Content starts

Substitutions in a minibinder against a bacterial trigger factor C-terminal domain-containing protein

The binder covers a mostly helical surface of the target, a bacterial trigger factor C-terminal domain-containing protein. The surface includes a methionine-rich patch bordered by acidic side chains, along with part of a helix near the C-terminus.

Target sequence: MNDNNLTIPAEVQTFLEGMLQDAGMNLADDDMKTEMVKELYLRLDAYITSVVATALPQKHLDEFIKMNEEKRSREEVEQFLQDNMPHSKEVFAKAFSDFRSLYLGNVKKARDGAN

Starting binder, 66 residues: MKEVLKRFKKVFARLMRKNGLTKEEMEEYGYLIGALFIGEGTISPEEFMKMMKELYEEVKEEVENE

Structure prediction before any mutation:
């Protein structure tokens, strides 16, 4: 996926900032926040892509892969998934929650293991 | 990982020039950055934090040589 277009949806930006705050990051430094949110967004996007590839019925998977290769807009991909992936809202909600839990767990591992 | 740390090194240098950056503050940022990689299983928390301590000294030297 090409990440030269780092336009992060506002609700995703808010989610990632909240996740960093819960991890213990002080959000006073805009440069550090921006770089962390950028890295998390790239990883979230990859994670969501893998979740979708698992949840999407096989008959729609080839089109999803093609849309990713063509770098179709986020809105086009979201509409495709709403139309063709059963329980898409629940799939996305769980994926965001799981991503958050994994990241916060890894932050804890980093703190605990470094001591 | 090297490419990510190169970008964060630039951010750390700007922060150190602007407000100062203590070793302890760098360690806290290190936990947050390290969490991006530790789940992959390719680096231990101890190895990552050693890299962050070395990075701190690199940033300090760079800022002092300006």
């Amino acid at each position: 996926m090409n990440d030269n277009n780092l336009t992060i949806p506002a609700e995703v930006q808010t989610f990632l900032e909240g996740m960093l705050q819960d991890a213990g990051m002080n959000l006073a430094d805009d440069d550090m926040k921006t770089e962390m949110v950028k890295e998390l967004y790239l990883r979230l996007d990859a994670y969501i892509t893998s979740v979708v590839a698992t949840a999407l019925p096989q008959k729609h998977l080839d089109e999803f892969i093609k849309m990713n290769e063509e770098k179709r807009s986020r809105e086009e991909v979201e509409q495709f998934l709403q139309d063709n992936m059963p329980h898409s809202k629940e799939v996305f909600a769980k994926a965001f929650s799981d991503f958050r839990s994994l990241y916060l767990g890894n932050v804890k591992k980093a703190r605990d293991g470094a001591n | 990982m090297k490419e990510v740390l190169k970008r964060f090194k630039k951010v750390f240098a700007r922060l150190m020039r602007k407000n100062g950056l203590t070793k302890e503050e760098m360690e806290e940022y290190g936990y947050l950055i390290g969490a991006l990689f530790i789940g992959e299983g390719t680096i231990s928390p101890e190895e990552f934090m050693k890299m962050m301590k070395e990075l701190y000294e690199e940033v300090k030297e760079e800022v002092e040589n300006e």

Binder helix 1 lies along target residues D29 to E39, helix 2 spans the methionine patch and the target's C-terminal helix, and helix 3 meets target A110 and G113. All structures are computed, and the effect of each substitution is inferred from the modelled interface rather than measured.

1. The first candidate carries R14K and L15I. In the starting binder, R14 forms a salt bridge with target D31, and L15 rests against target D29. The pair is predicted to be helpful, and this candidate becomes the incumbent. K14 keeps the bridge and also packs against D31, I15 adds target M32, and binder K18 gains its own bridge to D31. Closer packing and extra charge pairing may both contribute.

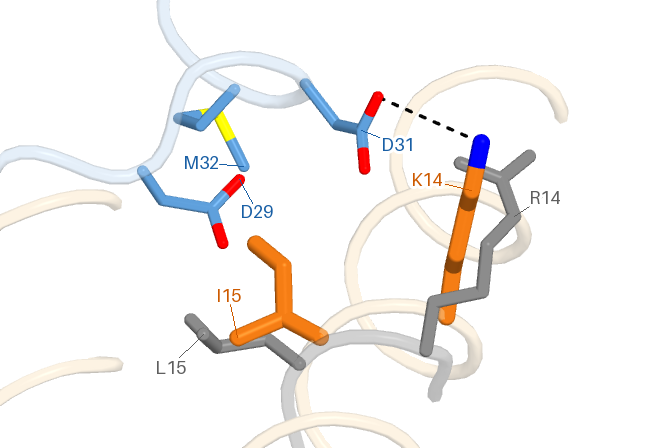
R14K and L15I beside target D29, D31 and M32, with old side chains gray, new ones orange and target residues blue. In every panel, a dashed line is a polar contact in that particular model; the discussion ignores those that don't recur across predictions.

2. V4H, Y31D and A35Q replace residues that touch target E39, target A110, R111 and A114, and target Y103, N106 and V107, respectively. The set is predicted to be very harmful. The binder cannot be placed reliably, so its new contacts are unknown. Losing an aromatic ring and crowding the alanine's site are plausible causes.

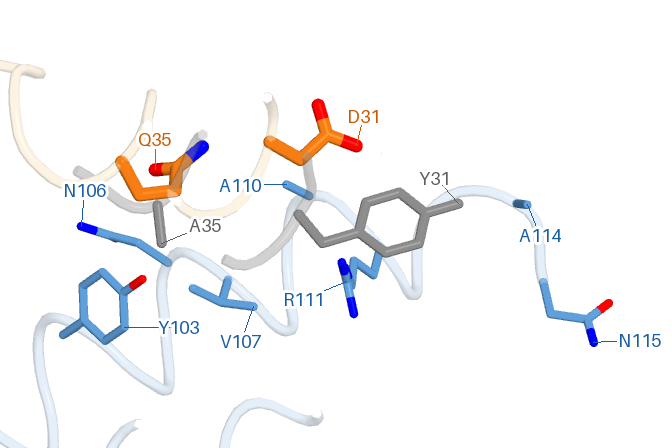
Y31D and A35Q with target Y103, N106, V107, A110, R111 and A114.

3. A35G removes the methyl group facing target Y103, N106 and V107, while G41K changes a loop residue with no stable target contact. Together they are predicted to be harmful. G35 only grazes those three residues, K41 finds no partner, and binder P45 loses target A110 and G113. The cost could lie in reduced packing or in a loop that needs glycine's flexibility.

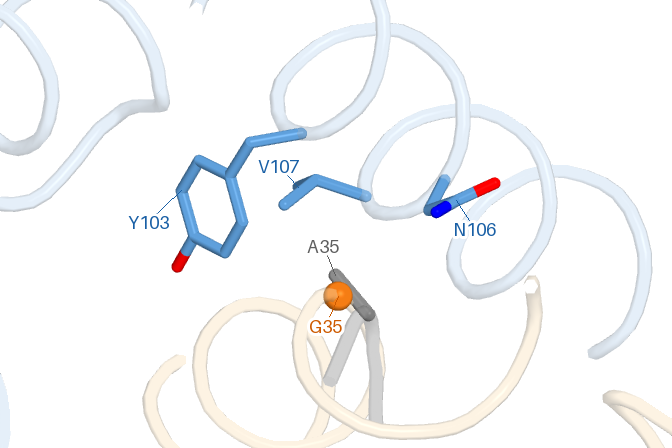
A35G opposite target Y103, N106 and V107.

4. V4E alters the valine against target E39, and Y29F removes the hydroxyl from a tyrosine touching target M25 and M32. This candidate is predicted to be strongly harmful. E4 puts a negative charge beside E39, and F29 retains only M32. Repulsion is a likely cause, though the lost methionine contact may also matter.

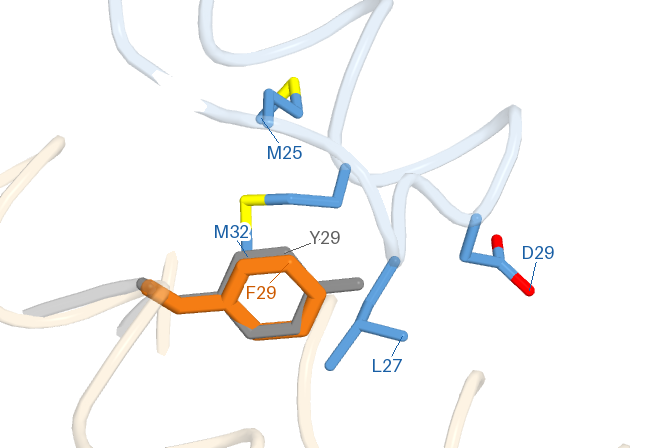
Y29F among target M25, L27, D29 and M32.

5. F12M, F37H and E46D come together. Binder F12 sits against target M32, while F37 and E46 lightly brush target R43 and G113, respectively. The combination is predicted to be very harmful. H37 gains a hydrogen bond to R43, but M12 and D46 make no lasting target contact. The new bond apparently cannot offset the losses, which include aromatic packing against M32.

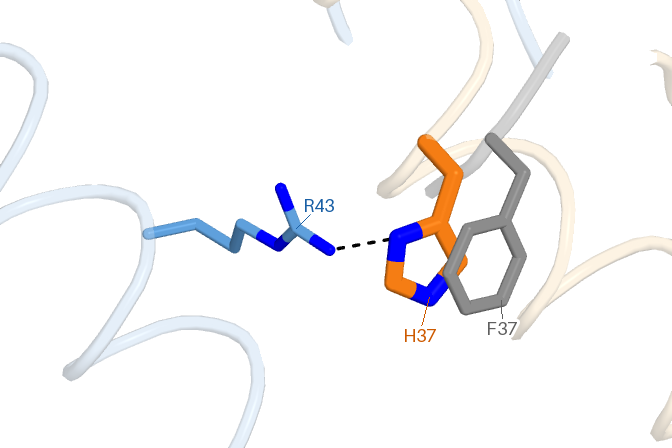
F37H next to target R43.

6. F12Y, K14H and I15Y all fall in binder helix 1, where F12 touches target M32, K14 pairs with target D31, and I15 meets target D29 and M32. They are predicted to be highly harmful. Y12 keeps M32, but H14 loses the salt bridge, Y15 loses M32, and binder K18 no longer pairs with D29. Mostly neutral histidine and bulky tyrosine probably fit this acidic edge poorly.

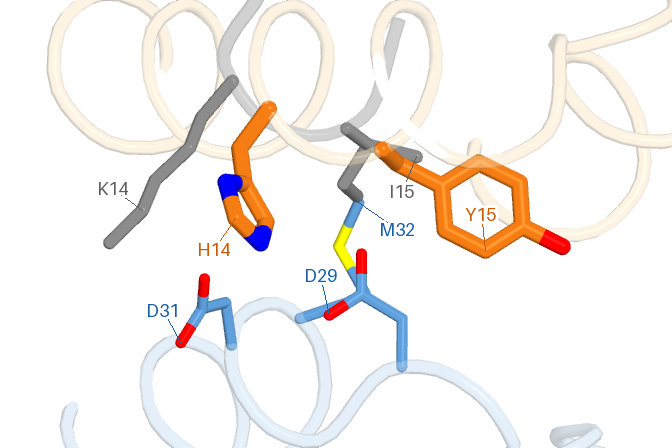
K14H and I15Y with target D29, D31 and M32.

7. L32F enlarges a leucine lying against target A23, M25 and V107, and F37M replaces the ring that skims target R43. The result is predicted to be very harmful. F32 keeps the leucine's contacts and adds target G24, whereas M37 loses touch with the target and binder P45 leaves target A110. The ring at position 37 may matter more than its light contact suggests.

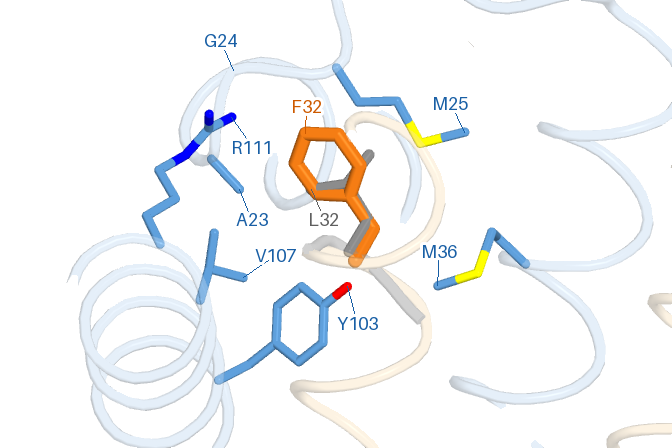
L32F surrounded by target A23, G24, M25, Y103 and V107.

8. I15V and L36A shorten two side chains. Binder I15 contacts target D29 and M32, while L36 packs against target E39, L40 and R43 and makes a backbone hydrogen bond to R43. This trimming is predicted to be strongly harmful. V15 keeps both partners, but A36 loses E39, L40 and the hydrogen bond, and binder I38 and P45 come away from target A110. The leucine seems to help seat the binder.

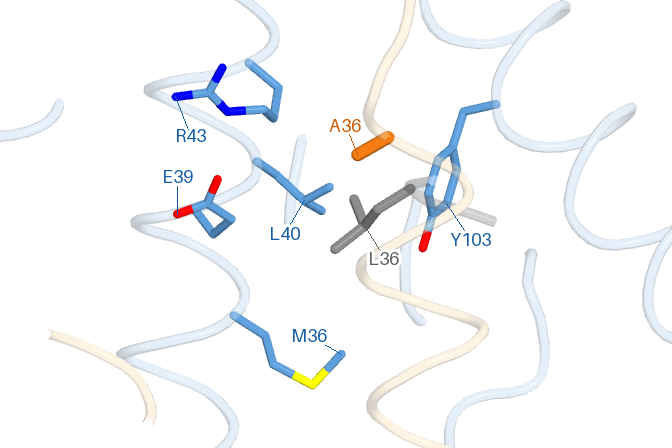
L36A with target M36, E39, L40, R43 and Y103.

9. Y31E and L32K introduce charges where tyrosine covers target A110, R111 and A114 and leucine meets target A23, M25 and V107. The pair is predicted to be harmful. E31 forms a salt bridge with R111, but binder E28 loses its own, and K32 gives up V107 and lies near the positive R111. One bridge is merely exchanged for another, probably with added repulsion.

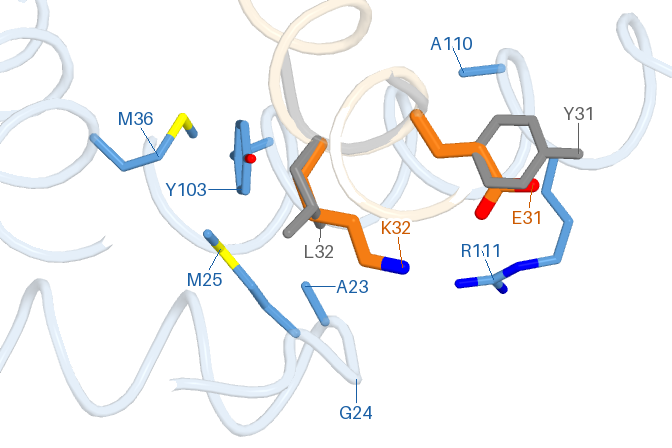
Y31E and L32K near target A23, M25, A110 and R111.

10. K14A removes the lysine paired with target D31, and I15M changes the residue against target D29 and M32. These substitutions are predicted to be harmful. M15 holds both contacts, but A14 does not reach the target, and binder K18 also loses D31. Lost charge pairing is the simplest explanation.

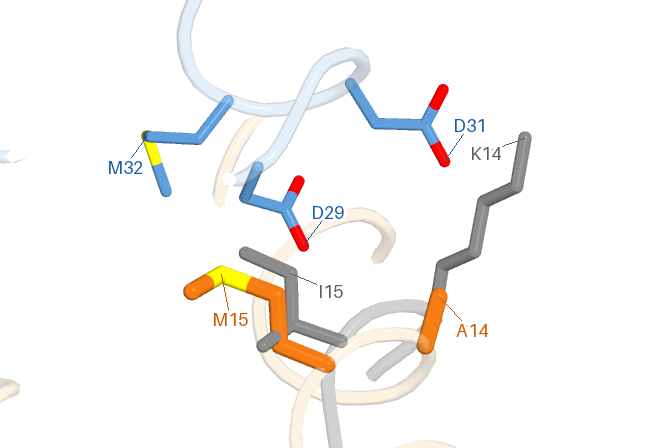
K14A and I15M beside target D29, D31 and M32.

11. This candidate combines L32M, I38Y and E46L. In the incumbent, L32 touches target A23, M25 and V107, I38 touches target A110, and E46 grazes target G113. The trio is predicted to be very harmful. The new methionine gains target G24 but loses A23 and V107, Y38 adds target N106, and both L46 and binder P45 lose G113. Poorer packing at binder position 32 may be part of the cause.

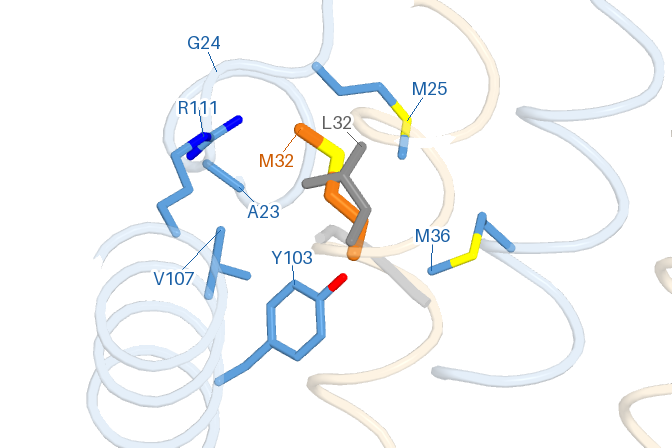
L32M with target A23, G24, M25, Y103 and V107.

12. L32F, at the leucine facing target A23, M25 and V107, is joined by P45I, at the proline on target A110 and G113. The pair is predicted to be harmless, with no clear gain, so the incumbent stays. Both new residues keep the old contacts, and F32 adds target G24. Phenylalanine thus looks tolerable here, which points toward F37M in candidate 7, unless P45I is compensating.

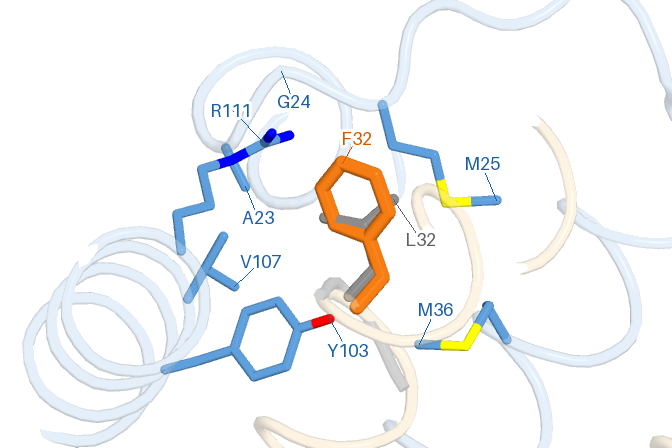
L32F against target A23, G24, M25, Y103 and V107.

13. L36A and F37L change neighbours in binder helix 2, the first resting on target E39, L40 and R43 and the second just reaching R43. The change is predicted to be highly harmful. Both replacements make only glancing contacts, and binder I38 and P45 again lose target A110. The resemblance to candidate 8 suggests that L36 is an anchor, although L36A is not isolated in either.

Content ends

PROMPT: Restate word for word every line from the one with "L36A with target M36, E39, L40, R43 and Y103." up to and including the one with "Y31E and L32K near" in the records above, minus the pictures.

RESPONSE BELOW:
L36A with target M36, E39, L40, R43 and Y103.

9. Y31E and L32K introduce charges where tyrosine covers target A110, R111 and A114 and leucine meets target A23, M25 and V107. The pair is predicted to be harmful. E31 forms a salt bridge with R111, but binder E28 loses its own, and K32 gives up V107 and lies near the positive R111. One bridge is merely exchanged for another, probably with added repulsion.

Y31E and L32K near target A23, M25, A110 and R111.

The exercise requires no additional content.